La mise en cause de 50 ans, Farida C., sera jugée le 25 septembre prochain au tribunal de Paris. En outre, elle a déposé plainte à l’Inspection générale de la police nationale (IGPN), estimant avoir subi des violences illégitimes de la part des forces de l’ordre.

« Ces propos sont indignes de ses fonctions » réagit un syndicat de policiers

Des déclarations au nom du gouvernement qui horripilent les policiers, alors qu’un mouvement de colère dure depuis une quinzaine de jours dans leurs rangs, suite aux déclaration du ministre de l’Intérieur Christophe Castaner.

« Les propos de la porte-parole du gouvernement sont intolérables ! », s’indigne Loïc Walder, délégué en charge de la communication du syndicat UNSA Police. « Alors que les policiers viennent tout juste d’exprimer leur ras-le-bol lors d’une manifestation symbolique aux portes mêmes du ministère de l’Intérieur, il est tout à fait scandaleux que Madame Ndiaye tiennent de tels propos », ajoute-t-il.


« Ces propos, tenus par la porte parole du gouvernement Sibeth Ndiaye, sont indignes de ses fonctions », a également réagi le syndicat des commissaires de la police nationale (SCPN), sur Twitter.

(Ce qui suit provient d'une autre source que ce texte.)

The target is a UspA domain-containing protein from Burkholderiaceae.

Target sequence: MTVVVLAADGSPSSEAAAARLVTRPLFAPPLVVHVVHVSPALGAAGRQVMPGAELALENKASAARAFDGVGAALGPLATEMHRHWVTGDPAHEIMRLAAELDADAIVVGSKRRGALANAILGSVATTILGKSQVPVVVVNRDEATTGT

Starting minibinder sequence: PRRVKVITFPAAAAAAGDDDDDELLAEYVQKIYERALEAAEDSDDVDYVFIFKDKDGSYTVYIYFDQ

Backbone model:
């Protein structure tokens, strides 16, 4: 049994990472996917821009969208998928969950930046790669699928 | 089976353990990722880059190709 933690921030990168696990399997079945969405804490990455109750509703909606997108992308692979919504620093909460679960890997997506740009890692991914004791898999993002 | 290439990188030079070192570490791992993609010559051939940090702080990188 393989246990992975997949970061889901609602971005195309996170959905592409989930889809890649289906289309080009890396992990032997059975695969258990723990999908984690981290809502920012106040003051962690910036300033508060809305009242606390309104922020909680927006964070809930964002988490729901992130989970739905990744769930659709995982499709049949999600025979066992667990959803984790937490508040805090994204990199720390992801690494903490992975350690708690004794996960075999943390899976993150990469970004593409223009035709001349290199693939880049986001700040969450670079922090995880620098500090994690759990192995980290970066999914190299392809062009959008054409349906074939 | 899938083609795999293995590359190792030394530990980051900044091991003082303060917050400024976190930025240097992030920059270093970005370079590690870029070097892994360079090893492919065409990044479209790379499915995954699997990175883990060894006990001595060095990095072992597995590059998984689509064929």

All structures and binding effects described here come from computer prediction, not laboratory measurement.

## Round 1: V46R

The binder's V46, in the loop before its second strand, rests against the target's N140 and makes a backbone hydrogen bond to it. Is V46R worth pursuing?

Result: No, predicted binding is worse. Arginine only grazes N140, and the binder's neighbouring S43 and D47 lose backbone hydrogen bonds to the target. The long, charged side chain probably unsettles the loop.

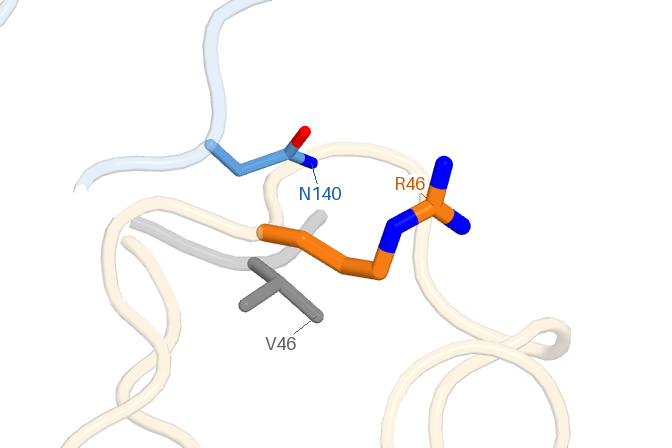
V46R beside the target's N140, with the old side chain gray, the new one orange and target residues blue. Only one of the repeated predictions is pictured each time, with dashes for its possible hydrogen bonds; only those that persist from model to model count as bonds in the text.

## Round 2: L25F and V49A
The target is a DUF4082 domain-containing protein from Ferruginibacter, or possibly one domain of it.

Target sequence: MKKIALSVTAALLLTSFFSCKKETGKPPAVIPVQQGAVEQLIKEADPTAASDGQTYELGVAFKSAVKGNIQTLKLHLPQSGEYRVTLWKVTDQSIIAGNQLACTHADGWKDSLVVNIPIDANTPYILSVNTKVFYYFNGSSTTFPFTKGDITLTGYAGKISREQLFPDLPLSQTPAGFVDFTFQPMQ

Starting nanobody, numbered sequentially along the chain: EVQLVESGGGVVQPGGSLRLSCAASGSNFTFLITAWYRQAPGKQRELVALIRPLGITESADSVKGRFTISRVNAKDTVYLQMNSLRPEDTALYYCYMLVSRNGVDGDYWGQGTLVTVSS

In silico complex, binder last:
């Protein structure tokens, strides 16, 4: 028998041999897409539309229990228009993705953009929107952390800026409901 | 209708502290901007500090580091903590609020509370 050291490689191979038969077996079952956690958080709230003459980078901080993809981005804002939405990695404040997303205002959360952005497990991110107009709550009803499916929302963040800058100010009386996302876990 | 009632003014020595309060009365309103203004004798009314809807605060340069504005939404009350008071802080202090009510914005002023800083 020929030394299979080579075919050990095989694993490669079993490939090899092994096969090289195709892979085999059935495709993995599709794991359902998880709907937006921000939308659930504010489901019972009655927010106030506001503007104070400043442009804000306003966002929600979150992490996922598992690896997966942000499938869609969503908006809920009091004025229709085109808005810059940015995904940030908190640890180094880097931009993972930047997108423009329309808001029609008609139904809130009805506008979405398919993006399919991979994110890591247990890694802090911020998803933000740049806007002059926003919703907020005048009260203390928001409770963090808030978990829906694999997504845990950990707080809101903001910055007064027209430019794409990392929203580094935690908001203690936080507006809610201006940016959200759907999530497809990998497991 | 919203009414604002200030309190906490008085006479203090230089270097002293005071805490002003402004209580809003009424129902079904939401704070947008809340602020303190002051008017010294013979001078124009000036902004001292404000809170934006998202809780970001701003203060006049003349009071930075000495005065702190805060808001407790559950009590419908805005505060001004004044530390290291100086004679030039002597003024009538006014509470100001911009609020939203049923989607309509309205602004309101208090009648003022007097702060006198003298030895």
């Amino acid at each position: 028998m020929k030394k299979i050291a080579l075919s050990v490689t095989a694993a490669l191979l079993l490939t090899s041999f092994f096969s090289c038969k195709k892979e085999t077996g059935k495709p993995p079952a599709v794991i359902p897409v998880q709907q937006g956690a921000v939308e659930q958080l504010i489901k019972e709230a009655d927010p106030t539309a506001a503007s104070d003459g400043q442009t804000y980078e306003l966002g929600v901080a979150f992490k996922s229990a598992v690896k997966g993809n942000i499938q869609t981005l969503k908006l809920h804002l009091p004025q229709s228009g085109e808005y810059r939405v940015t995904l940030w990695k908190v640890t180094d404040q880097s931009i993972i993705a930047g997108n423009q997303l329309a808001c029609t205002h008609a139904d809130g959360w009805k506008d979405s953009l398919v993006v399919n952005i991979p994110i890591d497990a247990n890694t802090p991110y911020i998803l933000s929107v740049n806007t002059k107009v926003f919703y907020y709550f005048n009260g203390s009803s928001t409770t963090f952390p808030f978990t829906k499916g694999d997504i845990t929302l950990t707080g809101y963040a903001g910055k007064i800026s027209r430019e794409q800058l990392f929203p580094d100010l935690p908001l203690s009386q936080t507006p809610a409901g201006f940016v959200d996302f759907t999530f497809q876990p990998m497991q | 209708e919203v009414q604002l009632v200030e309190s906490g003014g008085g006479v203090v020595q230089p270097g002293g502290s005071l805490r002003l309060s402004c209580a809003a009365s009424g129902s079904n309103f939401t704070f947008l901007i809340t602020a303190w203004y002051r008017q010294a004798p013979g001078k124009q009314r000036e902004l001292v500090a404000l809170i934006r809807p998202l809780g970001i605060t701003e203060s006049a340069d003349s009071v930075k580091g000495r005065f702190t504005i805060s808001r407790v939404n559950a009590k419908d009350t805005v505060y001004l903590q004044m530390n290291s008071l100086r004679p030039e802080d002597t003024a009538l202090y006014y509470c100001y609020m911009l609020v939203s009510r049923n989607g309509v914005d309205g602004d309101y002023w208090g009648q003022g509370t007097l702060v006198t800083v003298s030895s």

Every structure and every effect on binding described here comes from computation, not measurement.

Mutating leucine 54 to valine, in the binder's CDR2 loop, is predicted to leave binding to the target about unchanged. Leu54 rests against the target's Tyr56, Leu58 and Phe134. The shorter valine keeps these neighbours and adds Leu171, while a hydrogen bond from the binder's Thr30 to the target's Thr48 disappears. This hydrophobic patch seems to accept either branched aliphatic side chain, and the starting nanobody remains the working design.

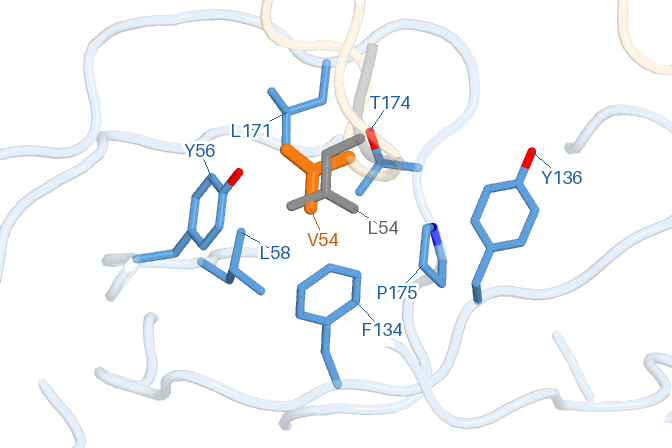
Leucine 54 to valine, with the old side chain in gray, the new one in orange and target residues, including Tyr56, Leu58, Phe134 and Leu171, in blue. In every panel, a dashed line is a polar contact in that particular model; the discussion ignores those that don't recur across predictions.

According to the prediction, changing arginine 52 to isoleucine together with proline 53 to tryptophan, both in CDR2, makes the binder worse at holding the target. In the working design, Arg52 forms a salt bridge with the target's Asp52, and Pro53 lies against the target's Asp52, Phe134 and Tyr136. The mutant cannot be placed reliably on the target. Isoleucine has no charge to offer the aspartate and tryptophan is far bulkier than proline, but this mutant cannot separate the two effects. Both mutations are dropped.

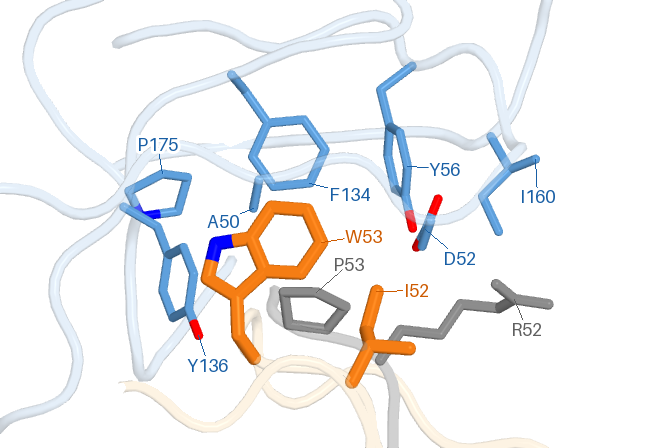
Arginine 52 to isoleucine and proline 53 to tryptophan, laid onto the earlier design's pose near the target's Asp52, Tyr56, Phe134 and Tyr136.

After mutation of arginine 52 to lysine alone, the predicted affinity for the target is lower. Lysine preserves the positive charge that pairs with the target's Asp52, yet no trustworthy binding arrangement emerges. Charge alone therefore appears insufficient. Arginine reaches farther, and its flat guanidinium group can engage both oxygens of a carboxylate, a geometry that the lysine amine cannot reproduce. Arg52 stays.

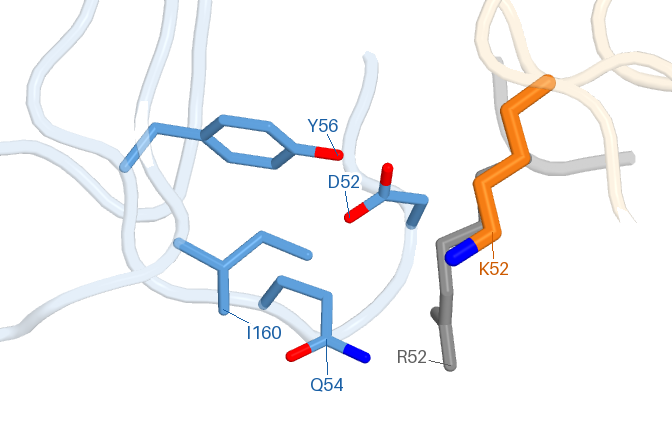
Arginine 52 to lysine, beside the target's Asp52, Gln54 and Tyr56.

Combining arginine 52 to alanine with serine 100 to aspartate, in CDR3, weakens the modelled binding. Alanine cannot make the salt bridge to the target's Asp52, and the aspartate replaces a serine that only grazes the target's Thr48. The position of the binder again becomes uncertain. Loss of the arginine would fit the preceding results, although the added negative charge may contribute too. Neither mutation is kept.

« Nous en appelons désormais au président Emmanuel Macron ou au Premier ministre Édouard Philippe : de tels propos tenus par des ministres du gouvernement sont contraires aux valeurs de la République et contribuent au désordre sécuritaire de notre pays. Cela ne peut plus durer », peste l’organisation.

« Encore une incongruité de plus et un manque de soutien ferme vis à vis des forces de l’ordre », a de son côté écrit le syndicat Unité SGP Police FO, sur Twitter.

« Elle est soit bête, ou irresponsable ? »

Alliance Police Nationale réclame pour sa part un changement de porte-parole du gouvernement dans un communiqué ce lundi matin : « Alliance demande au président de la République de limoger sans tarder sa porte-parole irresponsable ». « Alliance Police Nationale ne saurait vous expliquer Monsieur le président : « elle est soit bête, ou irresponsable ? » », peut-on également lire.

« Une avanie de plus… comment un membre du gouvernement peut-il débiter de telles âneries ? », s’interroge le syndicat de police Synergie-Officiers dans un tweet.